┏━━
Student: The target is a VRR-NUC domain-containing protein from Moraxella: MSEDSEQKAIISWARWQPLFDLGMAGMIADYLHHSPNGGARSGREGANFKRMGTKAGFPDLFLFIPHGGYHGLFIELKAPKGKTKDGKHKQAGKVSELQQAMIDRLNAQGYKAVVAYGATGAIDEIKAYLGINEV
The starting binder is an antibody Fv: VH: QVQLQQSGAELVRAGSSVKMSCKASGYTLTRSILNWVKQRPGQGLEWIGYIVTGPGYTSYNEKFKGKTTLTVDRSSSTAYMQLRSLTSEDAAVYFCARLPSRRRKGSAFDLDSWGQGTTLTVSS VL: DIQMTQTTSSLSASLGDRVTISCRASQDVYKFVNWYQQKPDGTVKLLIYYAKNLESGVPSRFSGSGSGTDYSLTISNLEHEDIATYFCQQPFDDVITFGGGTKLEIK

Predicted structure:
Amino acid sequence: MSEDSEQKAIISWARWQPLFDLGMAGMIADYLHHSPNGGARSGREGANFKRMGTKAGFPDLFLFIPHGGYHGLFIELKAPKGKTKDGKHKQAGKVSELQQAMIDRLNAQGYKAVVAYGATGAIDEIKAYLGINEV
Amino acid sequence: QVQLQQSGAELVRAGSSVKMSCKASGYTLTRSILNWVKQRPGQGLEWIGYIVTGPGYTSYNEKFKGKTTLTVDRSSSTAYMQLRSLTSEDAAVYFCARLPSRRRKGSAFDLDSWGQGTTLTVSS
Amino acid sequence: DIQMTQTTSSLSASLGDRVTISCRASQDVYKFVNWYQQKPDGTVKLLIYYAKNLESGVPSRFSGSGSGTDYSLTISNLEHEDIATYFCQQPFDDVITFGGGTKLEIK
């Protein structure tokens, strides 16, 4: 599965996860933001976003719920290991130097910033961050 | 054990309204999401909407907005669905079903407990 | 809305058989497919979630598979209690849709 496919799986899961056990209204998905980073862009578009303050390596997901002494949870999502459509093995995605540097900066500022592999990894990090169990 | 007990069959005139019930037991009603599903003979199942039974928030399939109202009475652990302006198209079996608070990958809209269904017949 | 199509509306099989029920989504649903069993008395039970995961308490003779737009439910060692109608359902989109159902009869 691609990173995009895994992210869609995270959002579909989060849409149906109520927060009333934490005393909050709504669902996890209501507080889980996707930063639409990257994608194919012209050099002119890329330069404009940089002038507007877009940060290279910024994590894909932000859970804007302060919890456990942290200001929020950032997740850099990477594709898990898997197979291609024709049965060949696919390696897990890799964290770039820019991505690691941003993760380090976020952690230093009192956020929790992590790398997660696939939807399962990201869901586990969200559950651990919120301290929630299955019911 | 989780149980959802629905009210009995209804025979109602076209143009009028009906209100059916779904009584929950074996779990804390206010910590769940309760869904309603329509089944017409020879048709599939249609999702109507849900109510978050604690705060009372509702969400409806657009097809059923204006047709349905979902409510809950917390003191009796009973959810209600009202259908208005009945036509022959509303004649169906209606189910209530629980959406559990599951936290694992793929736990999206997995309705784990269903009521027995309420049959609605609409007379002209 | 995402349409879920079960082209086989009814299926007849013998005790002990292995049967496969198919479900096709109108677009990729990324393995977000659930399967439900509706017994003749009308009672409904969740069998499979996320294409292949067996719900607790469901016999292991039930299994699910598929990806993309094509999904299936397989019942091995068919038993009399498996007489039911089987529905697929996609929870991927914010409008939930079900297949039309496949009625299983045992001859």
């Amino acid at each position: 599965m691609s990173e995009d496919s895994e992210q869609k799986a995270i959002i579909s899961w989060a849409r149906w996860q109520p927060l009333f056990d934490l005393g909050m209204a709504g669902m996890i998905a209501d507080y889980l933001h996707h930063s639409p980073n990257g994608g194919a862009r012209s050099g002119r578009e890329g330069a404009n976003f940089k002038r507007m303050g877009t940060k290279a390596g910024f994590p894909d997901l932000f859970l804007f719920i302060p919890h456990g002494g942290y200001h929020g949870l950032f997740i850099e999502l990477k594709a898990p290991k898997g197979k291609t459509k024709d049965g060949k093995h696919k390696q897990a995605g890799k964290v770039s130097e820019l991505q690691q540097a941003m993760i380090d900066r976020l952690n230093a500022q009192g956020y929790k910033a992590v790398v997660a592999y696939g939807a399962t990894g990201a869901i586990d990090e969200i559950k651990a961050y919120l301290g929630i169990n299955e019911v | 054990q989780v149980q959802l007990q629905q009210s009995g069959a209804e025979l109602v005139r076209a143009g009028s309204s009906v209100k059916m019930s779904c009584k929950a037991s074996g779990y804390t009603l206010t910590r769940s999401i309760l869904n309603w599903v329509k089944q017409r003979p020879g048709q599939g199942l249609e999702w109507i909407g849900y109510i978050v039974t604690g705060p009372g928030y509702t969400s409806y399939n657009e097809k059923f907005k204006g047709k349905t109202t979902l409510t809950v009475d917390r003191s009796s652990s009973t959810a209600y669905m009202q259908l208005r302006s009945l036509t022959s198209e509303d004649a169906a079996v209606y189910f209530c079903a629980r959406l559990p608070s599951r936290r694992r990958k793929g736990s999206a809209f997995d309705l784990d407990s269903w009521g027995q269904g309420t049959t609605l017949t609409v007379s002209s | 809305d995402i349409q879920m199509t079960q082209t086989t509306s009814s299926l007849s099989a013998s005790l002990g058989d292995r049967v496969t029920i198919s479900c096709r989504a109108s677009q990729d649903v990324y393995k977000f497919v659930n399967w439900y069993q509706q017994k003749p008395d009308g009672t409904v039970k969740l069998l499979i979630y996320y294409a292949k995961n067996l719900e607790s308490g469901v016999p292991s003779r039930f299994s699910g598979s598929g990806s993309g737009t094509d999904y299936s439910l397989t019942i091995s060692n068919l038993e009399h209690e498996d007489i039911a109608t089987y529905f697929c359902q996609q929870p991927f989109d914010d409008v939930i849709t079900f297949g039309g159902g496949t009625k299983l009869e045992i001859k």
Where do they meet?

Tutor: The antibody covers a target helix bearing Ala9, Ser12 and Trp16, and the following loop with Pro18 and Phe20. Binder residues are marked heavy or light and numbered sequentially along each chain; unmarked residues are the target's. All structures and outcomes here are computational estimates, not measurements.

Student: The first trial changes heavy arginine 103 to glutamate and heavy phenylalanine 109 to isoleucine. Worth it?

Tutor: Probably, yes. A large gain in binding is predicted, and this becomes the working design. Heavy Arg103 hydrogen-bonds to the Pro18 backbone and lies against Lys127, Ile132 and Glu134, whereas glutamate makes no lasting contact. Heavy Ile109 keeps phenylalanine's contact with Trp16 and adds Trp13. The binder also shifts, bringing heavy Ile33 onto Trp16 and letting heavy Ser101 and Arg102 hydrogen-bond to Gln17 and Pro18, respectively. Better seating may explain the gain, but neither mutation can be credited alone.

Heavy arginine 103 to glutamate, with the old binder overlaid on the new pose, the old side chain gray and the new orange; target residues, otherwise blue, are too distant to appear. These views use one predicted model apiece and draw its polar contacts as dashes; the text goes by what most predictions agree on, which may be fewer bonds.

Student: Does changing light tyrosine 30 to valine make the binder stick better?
┗━━
Read through the entries, then copy every line where the string "bonds" is found.

Tutor: Probably, yes. A large gain in binding is predicted, and this becomes the working design. Heavy Arg103 hydrogen-bonds to the Pro18 backbone and lies against Lys127, Ile132 and Glu134, whereas glutamate makes no lasting contact. Heavy Ile109 keeps phenylalanine's contact with Trp16 and adds Trp13. The binder also shifts, bringing heavy Ile33 onto Trp16 and letting heavy Ser101 and Arg102 hydrogen-bond to Gln17 and Pro18, respectively. Better seating may explain the gain, but neither mutation can be credited alone.
Heavy arginine 103 to glutamate, with the old binder overlaid on the new pose, the old side chain gray and the new orange; target residues, otherwise blue, are too distant to appear. These views use one predicted model apiece and draw its polar contacts as dashes; the text goes by what most predictions agree on, which may be fewer bonds.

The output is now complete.